The early voting period has passed, so if you’re one of the roughly 1.5 million Texans who waits until Election Day to cast a ballot, early voting returns suggest you may be in for a bit of a wait at the polls. While you can spend the time chatting with your fellow citizens about matters of local interest (how ’bout that six-game Texans winning streak?), or anxiously refreshing FiveThirtyEight on your phone to see if your preferred party is poised to gain or maintain power, you don’t have to do so without musical accompaniment.
Spotify, which is based in Sweden but is the most popular music streaming service in the U.S., created a playlist, “Get vocal, Texas!” to offer encouragement to voters in the run-up to the election.
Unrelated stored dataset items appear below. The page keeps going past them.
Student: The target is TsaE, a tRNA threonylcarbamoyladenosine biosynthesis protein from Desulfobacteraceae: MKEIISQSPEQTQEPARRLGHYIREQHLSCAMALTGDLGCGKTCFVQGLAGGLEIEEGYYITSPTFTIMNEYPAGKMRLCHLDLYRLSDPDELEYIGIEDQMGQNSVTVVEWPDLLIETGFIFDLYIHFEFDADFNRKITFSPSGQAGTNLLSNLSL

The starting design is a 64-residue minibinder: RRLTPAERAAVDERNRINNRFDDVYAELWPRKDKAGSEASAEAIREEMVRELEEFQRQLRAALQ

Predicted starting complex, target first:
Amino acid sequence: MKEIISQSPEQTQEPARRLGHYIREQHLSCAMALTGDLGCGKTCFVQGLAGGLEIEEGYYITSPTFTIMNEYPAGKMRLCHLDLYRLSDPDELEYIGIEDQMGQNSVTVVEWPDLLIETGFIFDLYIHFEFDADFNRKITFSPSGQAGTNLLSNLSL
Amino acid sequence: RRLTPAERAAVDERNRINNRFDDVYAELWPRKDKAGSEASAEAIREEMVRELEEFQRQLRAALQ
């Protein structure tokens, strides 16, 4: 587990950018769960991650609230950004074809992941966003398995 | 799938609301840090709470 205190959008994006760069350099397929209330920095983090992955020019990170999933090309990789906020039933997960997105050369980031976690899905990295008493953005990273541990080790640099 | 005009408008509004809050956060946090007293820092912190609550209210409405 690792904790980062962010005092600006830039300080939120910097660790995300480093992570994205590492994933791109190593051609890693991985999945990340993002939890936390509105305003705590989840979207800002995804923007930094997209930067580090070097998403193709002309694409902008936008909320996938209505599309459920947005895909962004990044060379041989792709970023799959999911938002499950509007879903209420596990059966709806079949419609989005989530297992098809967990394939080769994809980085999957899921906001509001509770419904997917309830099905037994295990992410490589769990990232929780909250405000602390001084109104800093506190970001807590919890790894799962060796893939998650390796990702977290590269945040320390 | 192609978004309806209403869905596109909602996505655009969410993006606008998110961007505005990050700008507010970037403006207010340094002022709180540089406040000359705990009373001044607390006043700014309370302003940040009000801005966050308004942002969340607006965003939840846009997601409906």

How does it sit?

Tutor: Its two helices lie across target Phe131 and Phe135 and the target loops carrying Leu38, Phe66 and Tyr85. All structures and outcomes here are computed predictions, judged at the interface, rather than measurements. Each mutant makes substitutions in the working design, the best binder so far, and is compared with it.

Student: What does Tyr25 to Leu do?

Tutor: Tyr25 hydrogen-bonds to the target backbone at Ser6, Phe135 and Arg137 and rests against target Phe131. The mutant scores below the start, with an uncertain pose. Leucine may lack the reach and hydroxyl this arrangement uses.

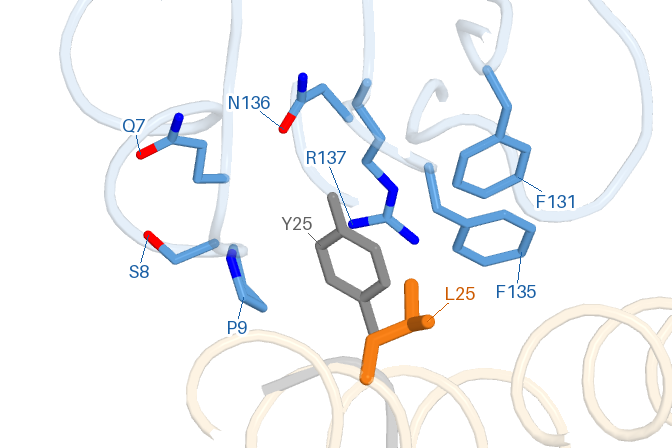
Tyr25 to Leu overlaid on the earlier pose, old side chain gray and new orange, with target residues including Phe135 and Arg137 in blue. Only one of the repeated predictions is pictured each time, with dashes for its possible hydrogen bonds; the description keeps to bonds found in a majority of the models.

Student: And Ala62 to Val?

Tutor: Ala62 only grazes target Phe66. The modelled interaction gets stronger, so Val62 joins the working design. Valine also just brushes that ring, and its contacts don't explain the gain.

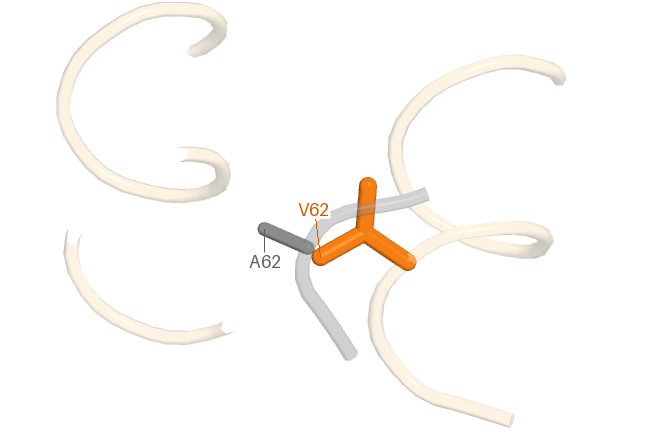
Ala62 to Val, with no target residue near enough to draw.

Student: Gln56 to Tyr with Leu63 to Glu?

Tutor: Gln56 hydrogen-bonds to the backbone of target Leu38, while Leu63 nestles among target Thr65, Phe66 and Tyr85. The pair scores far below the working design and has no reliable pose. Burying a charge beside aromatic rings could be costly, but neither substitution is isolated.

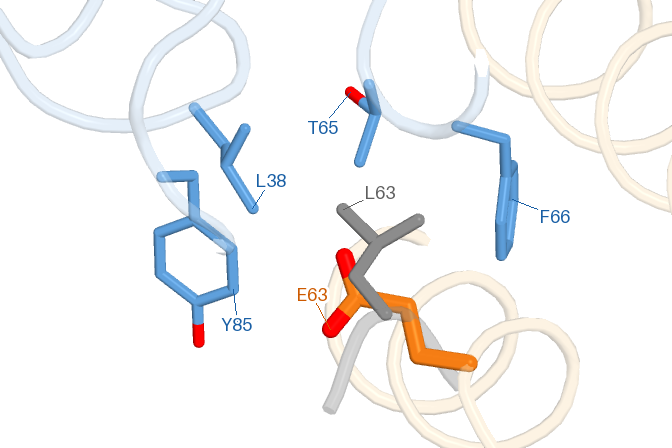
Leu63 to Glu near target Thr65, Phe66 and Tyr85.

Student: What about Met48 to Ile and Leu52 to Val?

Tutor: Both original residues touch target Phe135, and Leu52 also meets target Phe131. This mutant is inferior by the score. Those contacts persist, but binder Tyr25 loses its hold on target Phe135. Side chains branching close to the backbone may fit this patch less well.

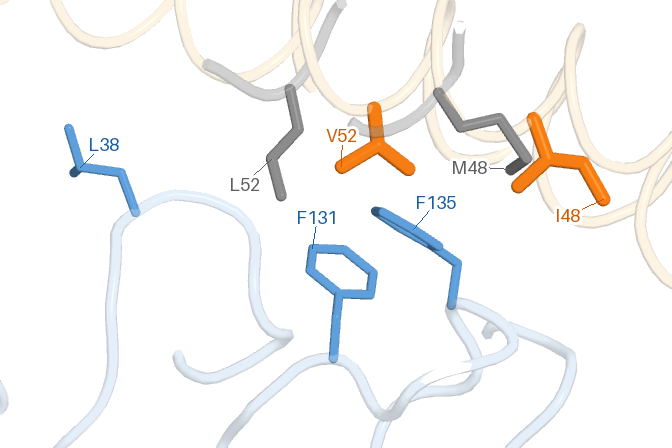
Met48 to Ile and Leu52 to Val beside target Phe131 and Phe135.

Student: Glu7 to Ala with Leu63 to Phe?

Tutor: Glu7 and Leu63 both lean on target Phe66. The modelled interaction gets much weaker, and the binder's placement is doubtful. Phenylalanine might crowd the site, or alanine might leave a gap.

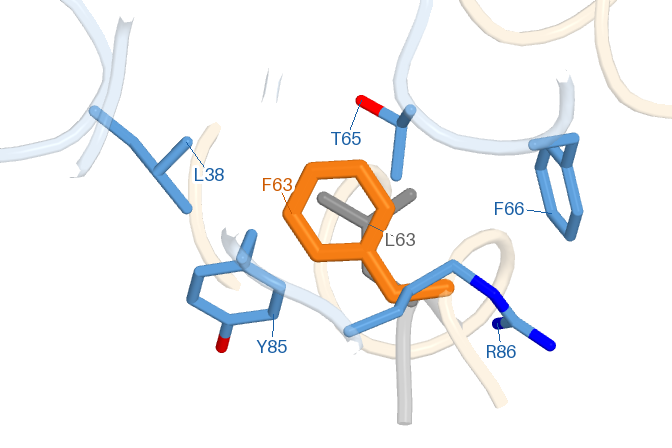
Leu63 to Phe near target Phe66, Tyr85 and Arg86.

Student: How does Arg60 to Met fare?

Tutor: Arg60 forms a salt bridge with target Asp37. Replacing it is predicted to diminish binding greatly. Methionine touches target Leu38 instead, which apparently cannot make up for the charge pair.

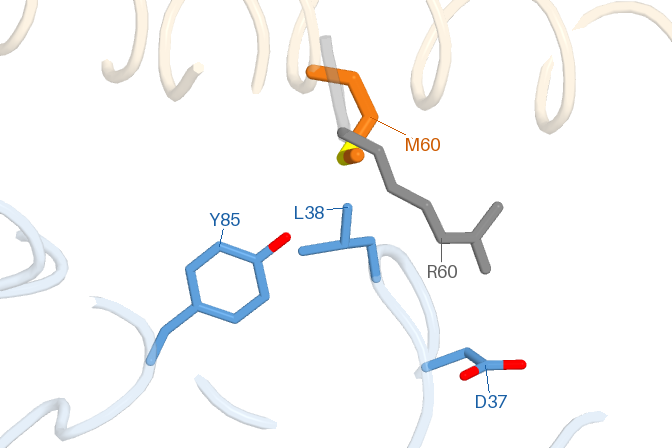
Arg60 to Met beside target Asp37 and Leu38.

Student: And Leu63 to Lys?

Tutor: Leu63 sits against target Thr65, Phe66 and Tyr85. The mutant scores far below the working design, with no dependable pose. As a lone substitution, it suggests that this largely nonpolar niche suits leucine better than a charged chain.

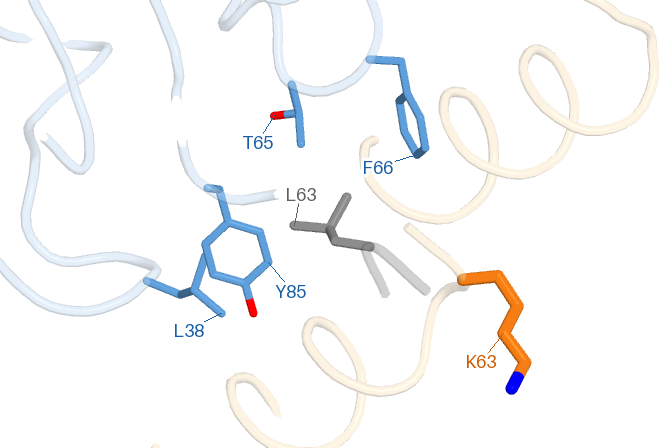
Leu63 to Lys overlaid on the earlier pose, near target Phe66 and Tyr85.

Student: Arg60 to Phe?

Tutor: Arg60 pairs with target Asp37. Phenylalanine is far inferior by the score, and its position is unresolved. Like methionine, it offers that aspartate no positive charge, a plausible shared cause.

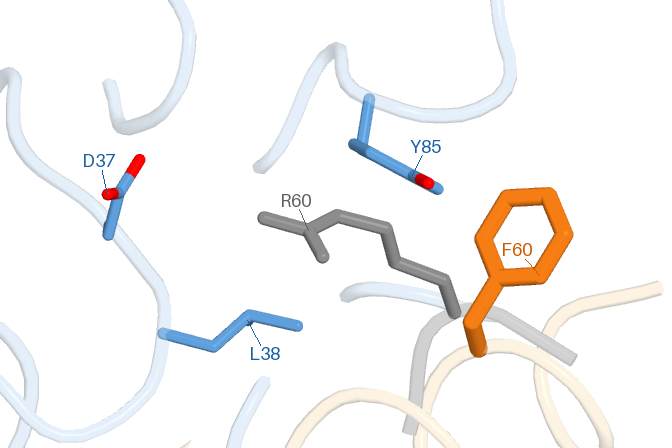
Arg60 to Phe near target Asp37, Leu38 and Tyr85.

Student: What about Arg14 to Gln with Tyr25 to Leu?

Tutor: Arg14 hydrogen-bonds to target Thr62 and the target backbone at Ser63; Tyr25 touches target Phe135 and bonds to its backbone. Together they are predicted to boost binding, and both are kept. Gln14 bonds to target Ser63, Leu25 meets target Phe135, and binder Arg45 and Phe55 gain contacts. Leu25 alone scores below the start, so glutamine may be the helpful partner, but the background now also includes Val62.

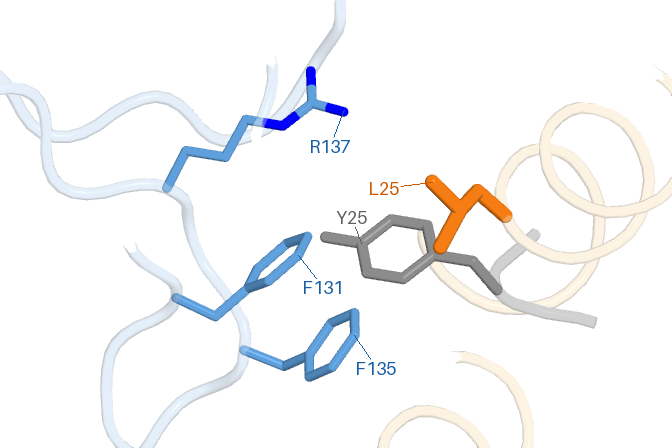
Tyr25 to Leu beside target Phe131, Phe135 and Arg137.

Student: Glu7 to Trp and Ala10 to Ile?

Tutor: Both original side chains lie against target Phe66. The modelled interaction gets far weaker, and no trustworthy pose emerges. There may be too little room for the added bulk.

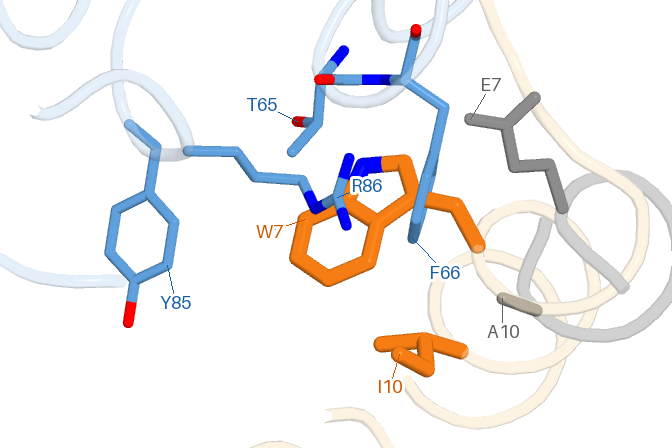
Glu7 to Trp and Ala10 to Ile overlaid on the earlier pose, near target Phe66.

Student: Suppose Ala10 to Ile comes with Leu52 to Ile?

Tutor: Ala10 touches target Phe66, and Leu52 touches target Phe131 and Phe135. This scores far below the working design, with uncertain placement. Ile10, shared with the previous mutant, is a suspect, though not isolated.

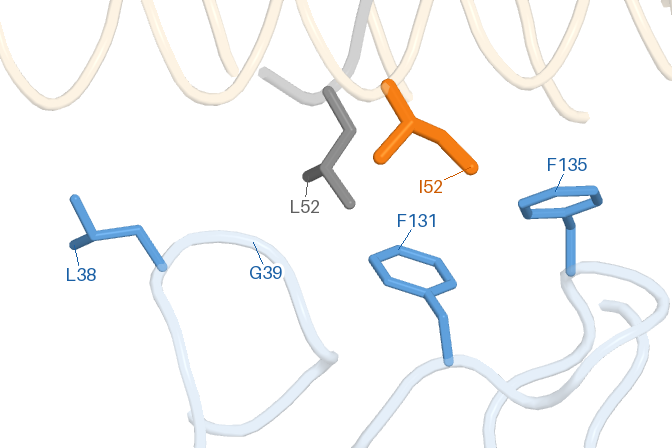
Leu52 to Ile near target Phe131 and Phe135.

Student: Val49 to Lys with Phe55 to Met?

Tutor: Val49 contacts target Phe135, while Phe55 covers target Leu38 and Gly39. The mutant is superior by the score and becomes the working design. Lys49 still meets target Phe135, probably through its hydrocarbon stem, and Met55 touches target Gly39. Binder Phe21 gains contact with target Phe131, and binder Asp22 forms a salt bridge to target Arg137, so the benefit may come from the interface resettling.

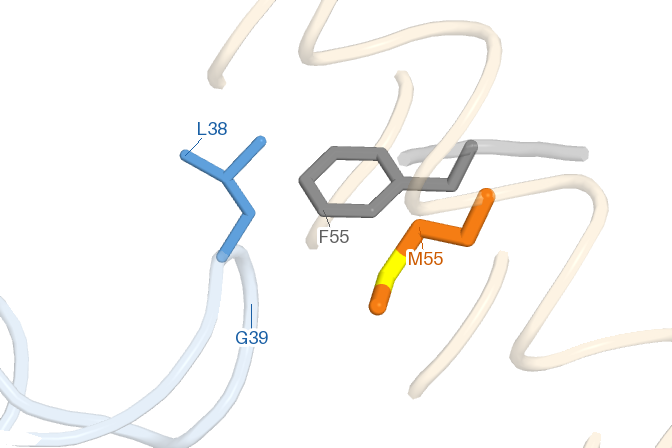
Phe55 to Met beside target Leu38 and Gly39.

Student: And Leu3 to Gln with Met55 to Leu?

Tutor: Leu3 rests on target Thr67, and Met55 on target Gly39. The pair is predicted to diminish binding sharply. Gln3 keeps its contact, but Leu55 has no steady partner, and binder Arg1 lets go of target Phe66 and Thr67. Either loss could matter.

The list, which was published last week in time for the final five days of early voting, features a number of tunes that might not be considered traditionally Texan—there’s no Willie, no Bun B, no Miranda Lambert, no Beyoncé—but which, according to the advanced algorithm that dictates musical taste in 2018, is popular among Texans who use Spotify right now.
As such, the 20-song, 64-minute playlist is relatively light on actual Texans—Travis Scott is well represented, with songs from Astroworld making up 15 percent of the list, while underground Houston rappers Joe Weed, J.D. Arthur, and K.C. Hunt each get a track—instead favoring songs that Texans apparently listen to at a slightly higher rate than do listeners in other states. Hence, Texans get Maluma’s “Mala Mia,” Atlanta rapper Russ’s “Losin Control,” and Louisiana Christian vocalist Lauren Daigle’s “You Say.” (The list for California, meanwhile, gets two different Travis Scott songs, Russ’s “Missin You Crazy,” and swerves with Ariana Grande’s “Sweetener.”)
It’s kind of a random collection of tracks, in other words, but voting is important, so if Spotify wants to deploy its algorithm in the effort to get more voices heard in Texas, doing so with an assortment of songs linked only by some magic computer math isn’t the worst idea we’ve ever heard. At the very least, it probably means something to the small-time Houston rappers who’ve found themselves alongside Travis Scott in unwittingly encouraging people to perform their civic duty.